June 18, 2007

Wasting Away Again in Manhattanville

by PG

"Those who govern the City were not confronted with the need to remove blight in the Fort Trumbull area, but their determination that the area was sufficiently distressed to justify a program of economic rejuvenation is entitled to our deference." -- Justice Stevens for the Kelo majority.

Searching for my just compensation...

"While our goal is to ensure that Columbia has the space needed to carry out its mission of teaching, research, and patient care in Upper Manhattan in the decades ahead, we also aim to help revitalize economic, civic, and cultural life in a project area that has not thrived in recent decades." -- President Bollinger.

Some people say that it's the lib'rals to blame...

(I'm not quite clear on why Columbia Law conservatives haven't rallied to defend Manhattanville from Columbia's takeover -- perhaps because people on the left have? And more, or maybe less, seriously, what did Justice Thomas mean by the first paragraph of his Kelo dissent? "Long ago, William Blackstone wrote that 'the law of the land ... postpone[s] even public necessity to the sacred and inviolable rights of private property.' The Framers embodied that principle in the Constitution, allowing the government to take property not for 'public necessity,' but instead for 'public use.'" Isn't "necessity" actually a more demanding standard than "use"?)

June 18, 2007 06:00 PM | TrackBack
Comments

"Necessity" and "Use" aren't just two values on the same scale, so one isn't strictly more demanding than the others. One goes to the scope of the government's desire, the other goes to the reason for the government's seizure. Thomas's (really, Blackstone's) point is that the government can't have somebody else's property merely because it wants it, even if the government wants it very badly; it can only have it if it attends to use it itself.

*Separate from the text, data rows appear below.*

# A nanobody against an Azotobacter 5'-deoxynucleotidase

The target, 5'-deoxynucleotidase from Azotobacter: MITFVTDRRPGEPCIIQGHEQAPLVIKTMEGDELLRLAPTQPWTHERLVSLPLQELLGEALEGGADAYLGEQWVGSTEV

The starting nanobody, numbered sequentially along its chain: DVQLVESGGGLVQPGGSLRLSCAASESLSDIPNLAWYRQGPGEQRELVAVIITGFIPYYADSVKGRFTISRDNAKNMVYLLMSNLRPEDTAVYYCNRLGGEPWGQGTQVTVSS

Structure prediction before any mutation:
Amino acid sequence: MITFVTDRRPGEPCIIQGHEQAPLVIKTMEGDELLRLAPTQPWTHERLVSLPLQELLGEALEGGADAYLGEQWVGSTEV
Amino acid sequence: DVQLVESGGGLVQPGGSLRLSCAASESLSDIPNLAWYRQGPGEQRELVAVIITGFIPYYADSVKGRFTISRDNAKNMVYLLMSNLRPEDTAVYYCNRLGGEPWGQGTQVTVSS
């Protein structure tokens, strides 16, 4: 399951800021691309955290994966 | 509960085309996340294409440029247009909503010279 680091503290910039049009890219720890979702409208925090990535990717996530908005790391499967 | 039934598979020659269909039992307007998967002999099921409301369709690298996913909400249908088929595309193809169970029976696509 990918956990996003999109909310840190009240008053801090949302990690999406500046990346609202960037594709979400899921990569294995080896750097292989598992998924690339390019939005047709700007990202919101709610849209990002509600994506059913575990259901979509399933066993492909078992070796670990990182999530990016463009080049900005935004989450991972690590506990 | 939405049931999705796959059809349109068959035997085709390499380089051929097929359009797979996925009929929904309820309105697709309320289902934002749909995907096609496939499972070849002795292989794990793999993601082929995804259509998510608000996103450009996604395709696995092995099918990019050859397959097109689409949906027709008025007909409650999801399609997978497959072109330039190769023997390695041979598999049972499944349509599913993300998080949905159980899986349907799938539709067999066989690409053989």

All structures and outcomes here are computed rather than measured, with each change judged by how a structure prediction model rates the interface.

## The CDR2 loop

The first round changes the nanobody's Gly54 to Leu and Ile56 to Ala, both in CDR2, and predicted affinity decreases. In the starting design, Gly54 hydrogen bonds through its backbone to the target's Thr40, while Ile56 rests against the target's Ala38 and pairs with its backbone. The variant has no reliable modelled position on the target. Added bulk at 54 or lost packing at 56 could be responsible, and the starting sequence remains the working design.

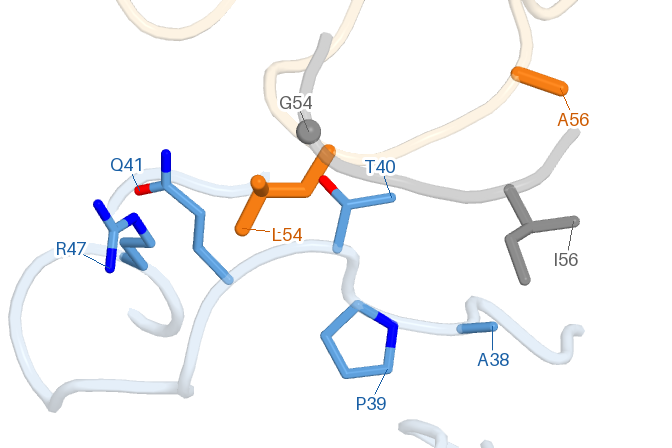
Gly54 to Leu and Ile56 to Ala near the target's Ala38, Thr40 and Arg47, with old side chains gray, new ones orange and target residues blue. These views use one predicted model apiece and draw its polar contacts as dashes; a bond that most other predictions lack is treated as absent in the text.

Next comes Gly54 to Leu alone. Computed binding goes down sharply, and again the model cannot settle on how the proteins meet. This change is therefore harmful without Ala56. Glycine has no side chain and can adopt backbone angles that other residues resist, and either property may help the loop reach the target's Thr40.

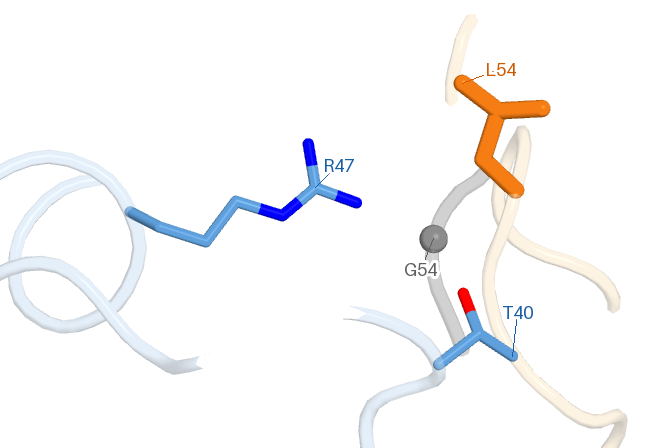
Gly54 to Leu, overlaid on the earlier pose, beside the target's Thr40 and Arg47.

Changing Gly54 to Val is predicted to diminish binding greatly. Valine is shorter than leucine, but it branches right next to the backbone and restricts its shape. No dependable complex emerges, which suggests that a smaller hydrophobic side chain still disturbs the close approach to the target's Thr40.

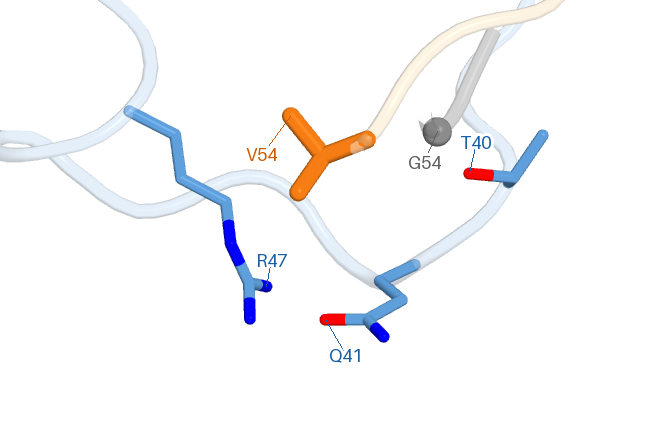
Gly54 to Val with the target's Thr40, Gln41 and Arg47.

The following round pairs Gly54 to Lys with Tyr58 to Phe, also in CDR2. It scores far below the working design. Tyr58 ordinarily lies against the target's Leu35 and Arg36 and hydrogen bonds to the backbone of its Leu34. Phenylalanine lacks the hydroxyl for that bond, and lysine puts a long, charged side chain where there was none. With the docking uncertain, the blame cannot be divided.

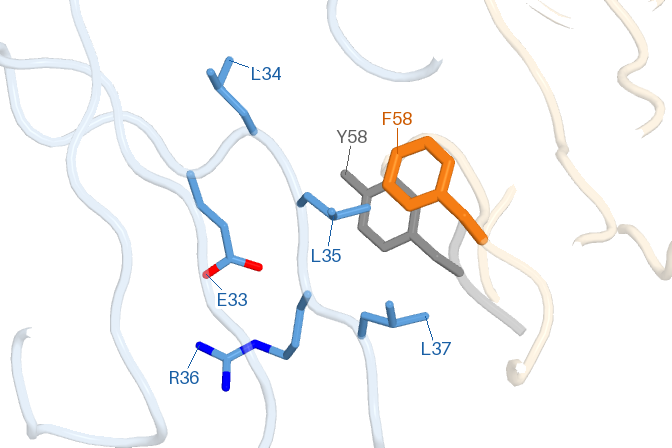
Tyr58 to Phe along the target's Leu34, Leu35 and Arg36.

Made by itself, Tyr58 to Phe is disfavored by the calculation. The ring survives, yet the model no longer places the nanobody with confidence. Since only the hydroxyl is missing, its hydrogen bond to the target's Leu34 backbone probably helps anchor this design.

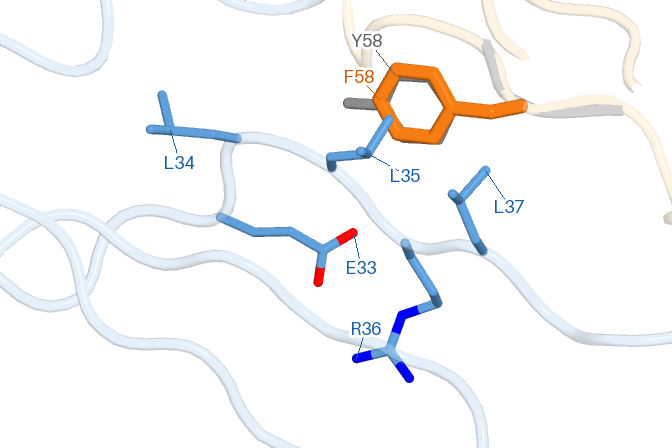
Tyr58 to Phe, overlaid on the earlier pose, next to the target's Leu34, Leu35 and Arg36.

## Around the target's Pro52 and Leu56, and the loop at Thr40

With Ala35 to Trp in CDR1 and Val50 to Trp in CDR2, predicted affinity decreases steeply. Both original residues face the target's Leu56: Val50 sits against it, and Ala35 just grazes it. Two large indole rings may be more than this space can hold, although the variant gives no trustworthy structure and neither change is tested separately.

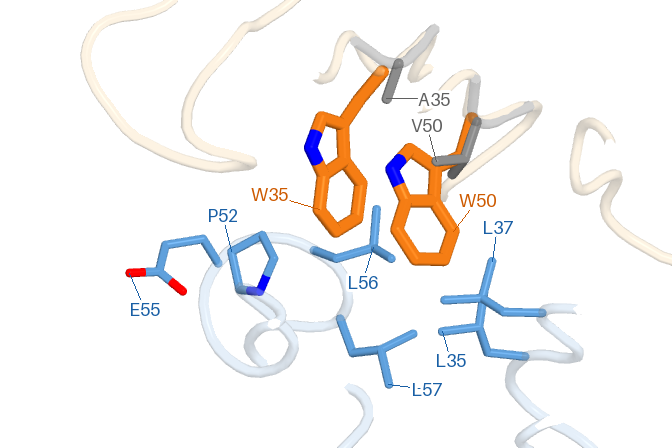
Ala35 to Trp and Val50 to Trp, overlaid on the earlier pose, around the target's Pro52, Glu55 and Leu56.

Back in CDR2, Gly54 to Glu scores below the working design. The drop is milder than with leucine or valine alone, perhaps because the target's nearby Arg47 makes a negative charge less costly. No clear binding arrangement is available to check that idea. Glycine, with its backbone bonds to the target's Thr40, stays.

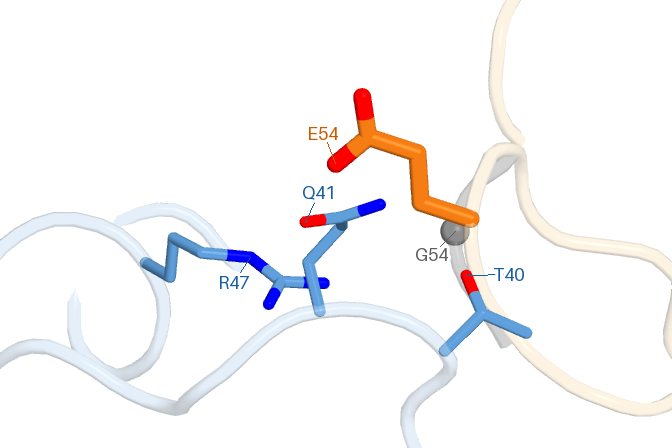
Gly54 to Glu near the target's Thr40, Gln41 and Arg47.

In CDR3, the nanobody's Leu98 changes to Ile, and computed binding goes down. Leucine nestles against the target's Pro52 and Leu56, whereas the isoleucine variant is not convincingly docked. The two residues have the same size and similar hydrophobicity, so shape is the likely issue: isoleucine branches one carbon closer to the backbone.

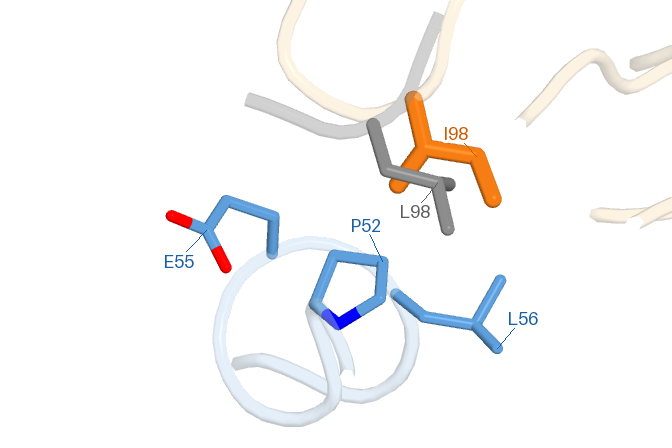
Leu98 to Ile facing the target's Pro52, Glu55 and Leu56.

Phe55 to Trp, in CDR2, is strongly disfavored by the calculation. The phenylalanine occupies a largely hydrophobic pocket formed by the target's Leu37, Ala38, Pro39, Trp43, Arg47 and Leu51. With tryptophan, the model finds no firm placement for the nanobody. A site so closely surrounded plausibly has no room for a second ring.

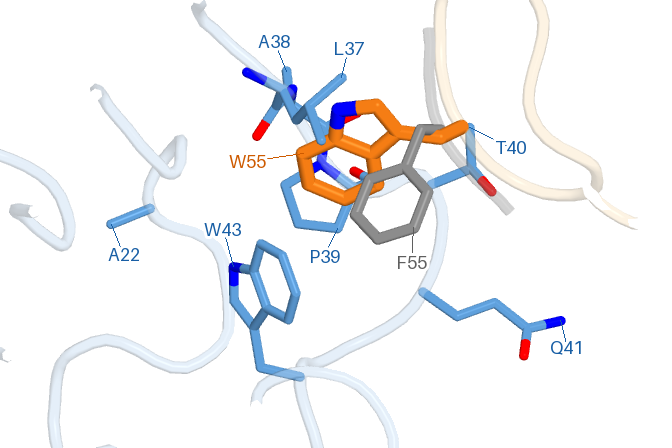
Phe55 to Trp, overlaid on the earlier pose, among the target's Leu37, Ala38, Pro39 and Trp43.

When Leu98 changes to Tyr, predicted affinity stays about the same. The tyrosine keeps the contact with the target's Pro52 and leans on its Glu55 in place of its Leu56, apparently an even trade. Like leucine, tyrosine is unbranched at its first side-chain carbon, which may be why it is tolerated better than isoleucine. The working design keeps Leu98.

So if the government wants property for a non-necessary use (like government-owned national parks), it satisfies a public use test even where it might not satisfy a public-necessity test, and it's true therefore that the Framer's test is not, strictly speaking, always more demanding than a public-necessity test might be, but I don't think Thomas claimed that. He just pointed out that the 20th-century test is the one explicitly rejected, rather than embraced, by Blackstone and the Framers.